Data excerpts:
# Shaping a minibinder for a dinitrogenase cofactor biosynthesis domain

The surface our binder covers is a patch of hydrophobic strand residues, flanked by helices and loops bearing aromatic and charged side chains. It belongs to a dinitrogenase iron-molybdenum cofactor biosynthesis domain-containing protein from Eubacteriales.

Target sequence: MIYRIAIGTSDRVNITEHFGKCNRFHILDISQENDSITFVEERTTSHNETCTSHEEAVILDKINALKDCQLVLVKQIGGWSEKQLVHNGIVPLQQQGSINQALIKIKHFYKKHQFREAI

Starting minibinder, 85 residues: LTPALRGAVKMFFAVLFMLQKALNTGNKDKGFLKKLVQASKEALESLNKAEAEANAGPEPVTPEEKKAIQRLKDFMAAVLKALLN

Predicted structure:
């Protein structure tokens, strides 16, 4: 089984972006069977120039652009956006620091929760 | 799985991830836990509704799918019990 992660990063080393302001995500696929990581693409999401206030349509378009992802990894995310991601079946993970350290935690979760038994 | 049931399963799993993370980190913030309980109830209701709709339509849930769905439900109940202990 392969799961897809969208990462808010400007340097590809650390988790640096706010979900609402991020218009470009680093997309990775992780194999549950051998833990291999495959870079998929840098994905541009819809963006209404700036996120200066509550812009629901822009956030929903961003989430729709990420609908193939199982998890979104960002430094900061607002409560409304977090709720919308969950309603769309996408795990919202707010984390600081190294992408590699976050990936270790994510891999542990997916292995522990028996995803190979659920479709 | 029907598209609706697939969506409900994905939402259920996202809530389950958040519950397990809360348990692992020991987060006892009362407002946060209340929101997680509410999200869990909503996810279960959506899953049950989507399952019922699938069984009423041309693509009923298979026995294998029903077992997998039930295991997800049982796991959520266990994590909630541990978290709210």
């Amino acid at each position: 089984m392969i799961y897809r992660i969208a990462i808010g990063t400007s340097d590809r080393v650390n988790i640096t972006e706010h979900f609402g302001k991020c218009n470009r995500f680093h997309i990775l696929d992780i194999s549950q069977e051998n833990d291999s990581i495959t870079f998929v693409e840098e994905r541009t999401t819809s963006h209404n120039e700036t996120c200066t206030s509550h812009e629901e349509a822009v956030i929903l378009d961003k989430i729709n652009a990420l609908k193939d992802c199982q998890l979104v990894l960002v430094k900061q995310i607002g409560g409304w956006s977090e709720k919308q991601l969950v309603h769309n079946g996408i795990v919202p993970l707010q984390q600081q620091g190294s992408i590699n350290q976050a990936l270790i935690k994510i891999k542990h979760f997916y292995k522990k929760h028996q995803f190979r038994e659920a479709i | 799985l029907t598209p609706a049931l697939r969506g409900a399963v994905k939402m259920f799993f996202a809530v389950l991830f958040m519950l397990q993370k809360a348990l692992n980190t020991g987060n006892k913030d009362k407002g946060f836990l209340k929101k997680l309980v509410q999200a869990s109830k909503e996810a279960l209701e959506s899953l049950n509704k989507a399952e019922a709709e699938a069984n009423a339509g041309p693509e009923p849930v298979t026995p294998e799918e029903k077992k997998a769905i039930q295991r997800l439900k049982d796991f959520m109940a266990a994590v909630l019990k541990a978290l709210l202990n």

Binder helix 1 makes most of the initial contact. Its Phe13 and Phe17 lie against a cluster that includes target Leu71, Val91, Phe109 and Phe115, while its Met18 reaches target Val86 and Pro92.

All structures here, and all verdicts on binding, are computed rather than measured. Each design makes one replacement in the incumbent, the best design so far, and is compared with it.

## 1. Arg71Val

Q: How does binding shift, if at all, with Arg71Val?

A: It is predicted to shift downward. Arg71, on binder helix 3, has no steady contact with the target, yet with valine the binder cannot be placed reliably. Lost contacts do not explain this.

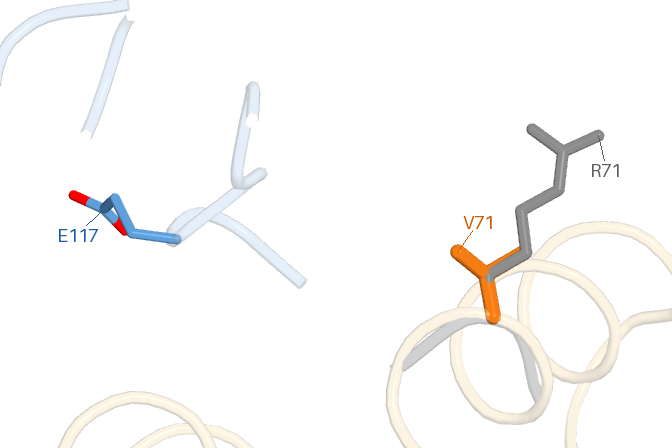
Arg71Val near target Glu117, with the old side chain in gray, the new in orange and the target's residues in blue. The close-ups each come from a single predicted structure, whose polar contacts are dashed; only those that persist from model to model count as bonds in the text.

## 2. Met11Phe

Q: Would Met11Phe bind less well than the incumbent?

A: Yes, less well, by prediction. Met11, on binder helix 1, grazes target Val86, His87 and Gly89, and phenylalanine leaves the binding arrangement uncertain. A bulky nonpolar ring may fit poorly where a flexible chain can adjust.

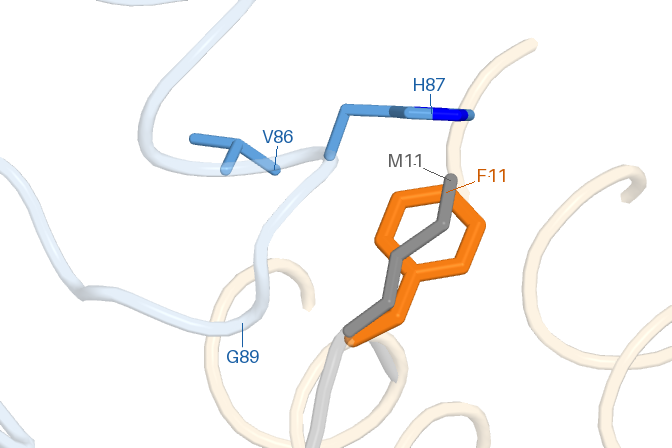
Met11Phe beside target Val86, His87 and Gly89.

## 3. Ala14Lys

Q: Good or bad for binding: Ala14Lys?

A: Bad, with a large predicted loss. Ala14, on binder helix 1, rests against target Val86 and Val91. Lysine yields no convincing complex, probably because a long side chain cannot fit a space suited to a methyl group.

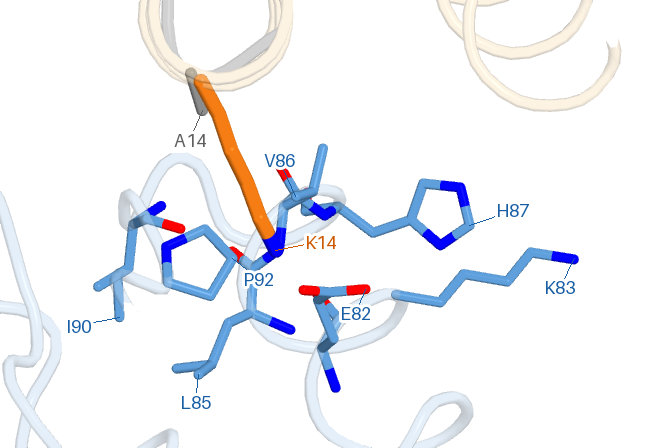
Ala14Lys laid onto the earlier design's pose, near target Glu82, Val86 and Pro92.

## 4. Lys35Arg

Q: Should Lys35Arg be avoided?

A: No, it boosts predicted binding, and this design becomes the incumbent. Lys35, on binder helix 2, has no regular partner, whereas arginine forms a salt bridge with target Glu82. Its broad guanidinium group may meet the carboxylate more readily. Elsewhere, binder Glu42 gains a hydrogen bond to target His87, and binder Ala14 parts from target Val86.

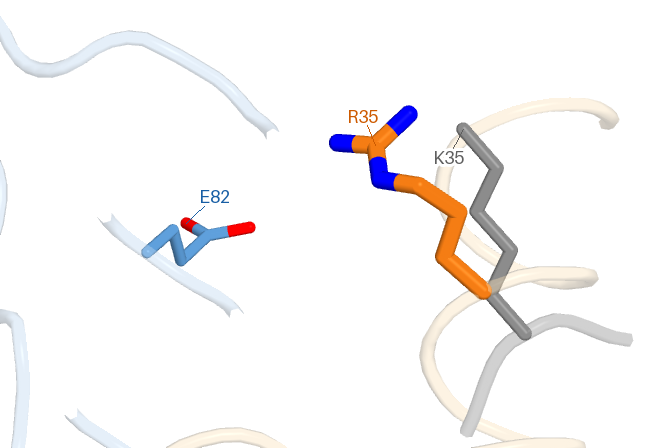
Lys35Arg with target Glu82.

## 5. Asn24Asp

=== Work required ===
Set every entry down again exactly as written, and omit the images.

=== Task output ===
# Shaping a minibinder for a dinitrogenase cofactor biosynthesis domain

The surface our binder covers is a patch of hydrophobic strand residues, flanked by helices and loops bearing aromatic and charged side chains. It belongs to a dinitrogenase iron-molybdenum cofactor biosynthesis domain-containing protein from Eubacteriales.

Target sequence: MIYRIAIGTSDRVNITEHFGKCNRFHILDISQENDSITFVEERTTSHNETCTSHEEAVILDKINALKDCQLVLVKQIGGWSEKQLVHNGIVPLQQQGSINQALIKIKHFYKKHQFREAI

Starting minibinder, 85 residues: LTPALRGAVKMFFAVLFMLQKALNTGNKDKGFLKKLVQASKEALESLNKAEAEANAGPEPVTPEEKKAIQRLKDFMAAVLKALLN

Predicted structure:
């Protein structure tokens, strides 16, 4: 089984972006069977120039652009956006620091929760 | 799985991830836990509704799918019990 992660990063080393302001995500696929990581693409999401206030349509378009992802990894995310991601079946993970350290935690979760038994 | 049931399963799993993370980190913030309980109830209701709709339509849930769905439900109940202990 392969799961897809969208990462808010400007340097590809650390988790640096706010979900609402991020218009470009680093997309990775992780194999549950051998833990291999495959870079998929840098994905541009819809963006209404700036996120200066509550812009629901822009956030929903961003989430729709990420609908193939199982998890979104960002430094900061607002409560409304977090709720919308969950309603769309996408795990919202707010984390600081190294992408590699976050990936270790994510891999542990997916292995522990028996995803190979659920479709 | 029907598209609706697939969506409900994905939402259920996202809530389950958040519950397990809360348990692992020991987060006892009362407002946060209340929101997680509410999200869990909503996810279960959506899953049950989507399952019922699938069984009423041309693509009923298979026995294998029903077992997998039930295991997800049982796991959520266990994590909630541990978290709210």
């Amino acid at each position: 089984m392969i799961y897809r992660i969208a990462i808010g990063t400007s340097d590809r080393v650390n988790i640096t972006e706010h979900f609402g302001k991020c218009n470009r995500f680093h997309i990775l696929d992780i194999s549950q069977e051998n833990d291999s990581i495959t870079f998929v693409e840098e994905r541009t999401t819809s963006h209404n120039e700036t996120c200066t206030s509550h812009e629901e349509a822009v956030i929903l378009d961003k989430i729709n652009a990420l609908k193939d992802c199982q998890l979104v990894l960002v430094k900061q995310i607002g409560g409304w956006s977090e709720k919308q991601l969950v309603h769309n079946g996408i795990v919202p993970l707010q984390q600081q620091g190294s992408i590699n350290q976050a990936l270790i935690k994510i891999k542990h979760f997916y292995k522990k929760h028996q995803f190979r038994e659920a479709i | 799985l029907t598209p609706a049931l697939r969506g409900a399963v994905k939402m259920f799993f996202a809530v389950l991830f958040m519950l397990q993370k809360a348990l692992n980190t020991g987060n006892k913030d009362k407002g946060f836990l209340k929101k997680l309980v509410q999200a869990s109830k909503e996810a279960l209701e959506s899953l049950n509704k989507a399952e019922a709709e699938a069984n009423a339509g041309p693509e009923p849930v298979t026995p294998e799918e029903k077992k997998a769905i039930q295991r997800l439900k049982d796991f959520m109940a266990a994590v909630l019990k541990a978290l709210l202990n």

Binder helix 1 makes most of the initial contact. Its Phe13 and Phe17 lie against a cluster that includes target Leu71, Val91, Phe109 and Phe115, while its Met18 reaches target Val86 and Pro92.

All structures here, and all verdicts on binding, are computed rather than measured. Each design makes one replacement in the incumbent, the best design so far, and is compared with it.

## 1. Arg71Val

Q: How does binding shift, if at all, with Arg71Val?

A: It is predicted to shift downward. Arg71, on binder helix 3, has no steady contact with the target, yet with valine the binder cannot be placed reliably. Lost contacts do not explain this.

Arg71Val near target Glu117, with the old side chain in gray, the new in orange and the target's residues in blue. The close-ups each come from a single predicted structure, whose polar contacts are dashed; only those that persist from model to model count as bonds in the text.

## 2. Met11Phe

Q: Would Met11Phe bind less well than the incumbent?

A: Yes, less well, by prediction. Met11, on binder helix 1, grazes target Val86, His87 and Gly89, and phenylalanine leaves the binding arrangement uncertain. A bulky nonpolar ring may fit poorly where a flexible chain can adjust.

Met11Phe beside target Val86, His87 and Gly89.

## 3. Ala14Lys

Q: Good or bad for binding: Ala14Lys?

A: Bad, with a large predicted loss. Ala14, on binder helix 1, rests against target Val86 and Val91. Lysine yields no convincing complex, probably because a long side chain cannot fit a space suited to a methyl group.

Ala14Lys laid onto the earlier design's pose, near target Glu82, Val86 and Pro92.

## 4. Lys35Arg

Q: Should Lys35Arg be avoided?

A: No, it boosts predicted binding, and this design becomes the incumbent. Lys35, on binder helix 2, has no regular partner, whereas arginine forms a salt bridge with target Glu82. Its broad guanidinium group may meet the carboxylate more readily. Elsewhere, binder Glu42 gains a hydrogen bond to target His87, and binder Ala14 parts from target Val86.

Lys35Arg with target Glu82.

## 5. Asn24Asp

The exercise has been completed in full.